In my younger days, for a brief time, I followed the Dead—the rock band, not a group of actual living corpses. Though they did come close in their latter days. Eventually, I gave up that childishness. Now I follow Cheap Trick. Which is hard, because they don’t tour as frequently anymore and that drummer is a crafty driver. But I haven’t been dissuaded yet.

Have you seen the latest Star Wars movie? I highly doubt it, since I made it myself in my garage only a few days ago. Finally we all get all those questions about Yoda’s sex life answered.

What’s the deal with napkins? Is anybody actually using these things?

I tried reading a book the other day and, frankly, I wasn’t all that impressed. I’m not saying everyone is wrong with all this “books, books, books” praise, but I don’t see it myself.

If you are going to shoot the Creature from the Black Lagoon, do you need a hunting license or a fishing license? This assumes, of course, you’re doing it by yourself and not part of some angry mob. However, this is the kind of predicament that keeps me up at night. It probably worries the Creature, too.

I am finally finished selling my antique condom collection. I thought I’d never be rid of those things. A bad area to invest your money, let’s just say that.

I would never, under any circumstances, hit a woman. Go ahead—tempt me. Give me a free punch, promise me her back will be turned. Have her burn down my house and I still won’t do it. I want to point out, of course, using a baseball bat is not counted as hitting by most judges. It’s more of a bludgeoning.

I like croutons, but hate salad.
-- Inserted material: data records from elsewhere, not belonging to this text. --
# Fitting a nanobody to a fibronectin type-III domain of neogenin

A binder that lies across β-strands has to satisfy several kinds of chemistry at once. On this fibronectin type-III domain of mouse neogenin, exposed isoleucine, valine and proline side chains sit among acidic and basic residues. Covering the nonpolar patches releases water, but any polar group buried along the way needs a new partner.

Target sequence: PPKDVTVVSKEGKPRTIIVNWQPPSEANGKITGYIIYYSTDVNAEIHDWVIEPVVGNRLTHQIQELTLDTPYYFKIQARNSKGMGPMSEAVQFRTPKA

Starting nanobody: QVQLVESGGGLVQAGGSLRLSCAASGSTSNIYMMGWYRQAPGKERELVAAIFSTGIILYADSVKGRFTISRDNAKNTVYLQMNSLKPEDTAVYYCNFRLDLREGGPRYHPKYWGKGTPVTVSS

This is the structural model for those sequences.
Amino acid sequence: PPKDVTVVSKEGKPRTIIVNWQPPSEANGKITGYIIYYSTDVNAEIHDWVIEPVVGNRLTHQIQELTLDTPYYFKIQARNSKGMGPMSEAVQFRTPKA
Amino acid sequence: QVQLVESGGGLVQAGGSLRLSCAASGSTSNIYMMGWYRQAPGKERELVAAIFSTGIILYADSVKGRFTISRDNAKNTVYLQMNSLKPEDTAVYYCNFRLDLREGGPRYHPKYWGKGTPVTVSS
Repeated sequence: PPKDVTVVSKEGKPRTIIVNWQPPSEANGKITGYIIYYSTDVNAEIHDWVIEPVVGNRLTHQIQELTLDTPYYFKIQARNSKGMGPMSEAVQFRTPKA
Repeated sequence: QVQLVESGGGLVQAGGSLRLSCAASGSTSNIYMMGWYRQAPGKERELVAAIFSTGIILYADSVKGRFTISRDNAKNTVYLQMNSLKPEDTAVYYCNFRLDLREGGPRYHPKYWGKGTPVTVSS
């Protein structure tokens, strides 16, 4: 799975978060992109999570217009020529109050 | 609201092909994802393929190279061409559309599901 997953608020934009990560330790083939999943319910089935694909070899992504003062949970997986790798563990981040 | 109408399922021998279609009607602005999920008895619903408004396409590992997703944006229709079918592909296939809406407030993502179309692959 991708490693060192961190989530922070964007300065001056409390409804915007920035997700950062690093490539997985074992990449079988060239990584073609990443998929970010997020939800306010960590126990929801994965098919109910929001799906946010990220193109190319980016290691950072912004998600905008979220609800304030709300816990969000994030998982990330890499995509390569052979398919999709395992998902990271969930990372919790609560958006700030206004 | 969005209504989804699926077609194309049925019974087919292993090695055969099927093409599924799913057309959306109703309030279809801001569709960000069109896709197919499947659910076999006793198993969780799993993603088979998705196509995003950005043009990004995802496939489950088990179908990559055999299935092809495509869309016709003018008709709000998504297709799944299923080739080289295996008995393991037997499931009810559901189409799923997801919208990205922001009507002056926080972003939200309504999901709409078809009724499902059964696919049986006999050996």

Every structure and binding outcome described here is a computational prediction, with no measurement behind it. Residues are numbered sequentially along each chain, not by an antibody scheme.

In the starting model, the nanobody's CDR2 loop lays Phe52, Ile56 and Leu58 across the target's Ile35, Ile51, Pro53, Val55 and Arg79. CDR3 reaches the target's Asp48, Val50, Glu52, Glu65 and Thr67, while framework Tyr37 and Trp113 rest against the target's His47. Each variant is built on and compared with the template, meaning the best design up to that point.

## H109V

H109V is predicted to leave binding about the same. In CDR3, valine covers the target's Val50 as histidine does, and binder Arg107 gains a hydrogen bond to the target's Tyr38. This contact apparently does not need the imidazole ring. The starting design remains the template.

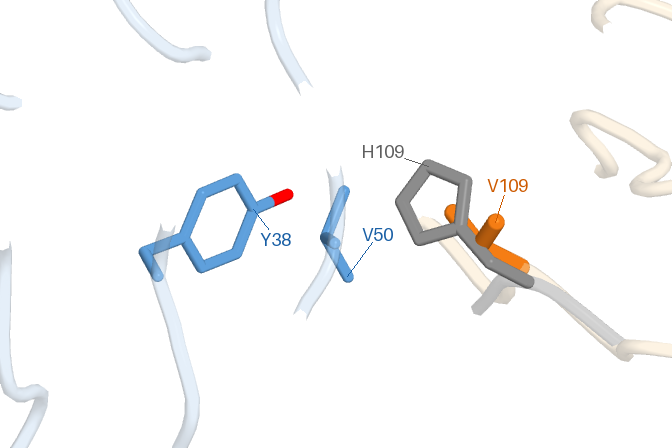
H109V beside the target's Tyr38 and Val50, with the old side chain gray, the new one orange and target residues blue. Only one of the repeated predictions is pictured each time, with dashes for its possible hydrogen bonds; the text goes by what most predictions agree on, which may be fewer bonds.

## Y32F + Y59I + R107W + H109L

What is the answer, my friends?

Johnny Cash was always known as the Man in Black, and probably always will be. It doesn’t matter how black you dress, it’s just a title that’s impossible to wrestle away from him. I tried wearing purple for a year, but I suppose Prince had that all sewn up. I don’t know who got fellated to preserve these titles, but I want my own and I’ll wear anything, suck anything to get it. The Man in Chartreuse? The Man in Off-White? Let me know, people.

The guitar has reigned for years as the most popular instrument in the world. I say it’s high time that tyranny came to an end.

For those who don’t know my writing process, I carry a little brown book with me, all the time, in my coat pocket. When the muse strikes, the real muse, not just some bitch hitting me for no reason, I take out my book and scribble a thought down. Of course, getting a pen in here is a lot more difficult than hiding a little brown book. But I’m resourceful.

A reminder, folks: Never volunteer to suck a cock to get something. I make exceptions at times, of course, but it’s always a good rule. And for God’s sake, if you do, at least get what you were promised before you do it. Fool me once, as they say…

I am no longer welcome back at Cracker Barrel. I can do nothing more than continue to profess my innocence.

Vernon Hooper’s Fifth Syphilis
There is some brand of lunchmeat that makes all the pain of the world go away. I can never remember the name. I want to say Hormel, but that may have just been something I saw on the shelf. A shame. Good lunchmeat.

Fourth and Forward
These are the times that try men’s souls. And if you haven’t tried soul before, I would suggest trying a man’s Marvin Gaye collection first. Nobody sounds quite like Marvin Gaye.

Third Time’s Alarm
If you got the chance to pick your own nickname, what would it be? Wait—don’t jump the gun too soon. Remember, this will have to last you forever. Unless you change it.

Second Verse, Same as the First
The other day, for the first time, I had popcorn shrimp. Have you seen this stuff? It’s not popcorn. And it’s not shrimp. Only, it is shrimp, I suppose. But it’s not popcorn. That’s all I’m saying.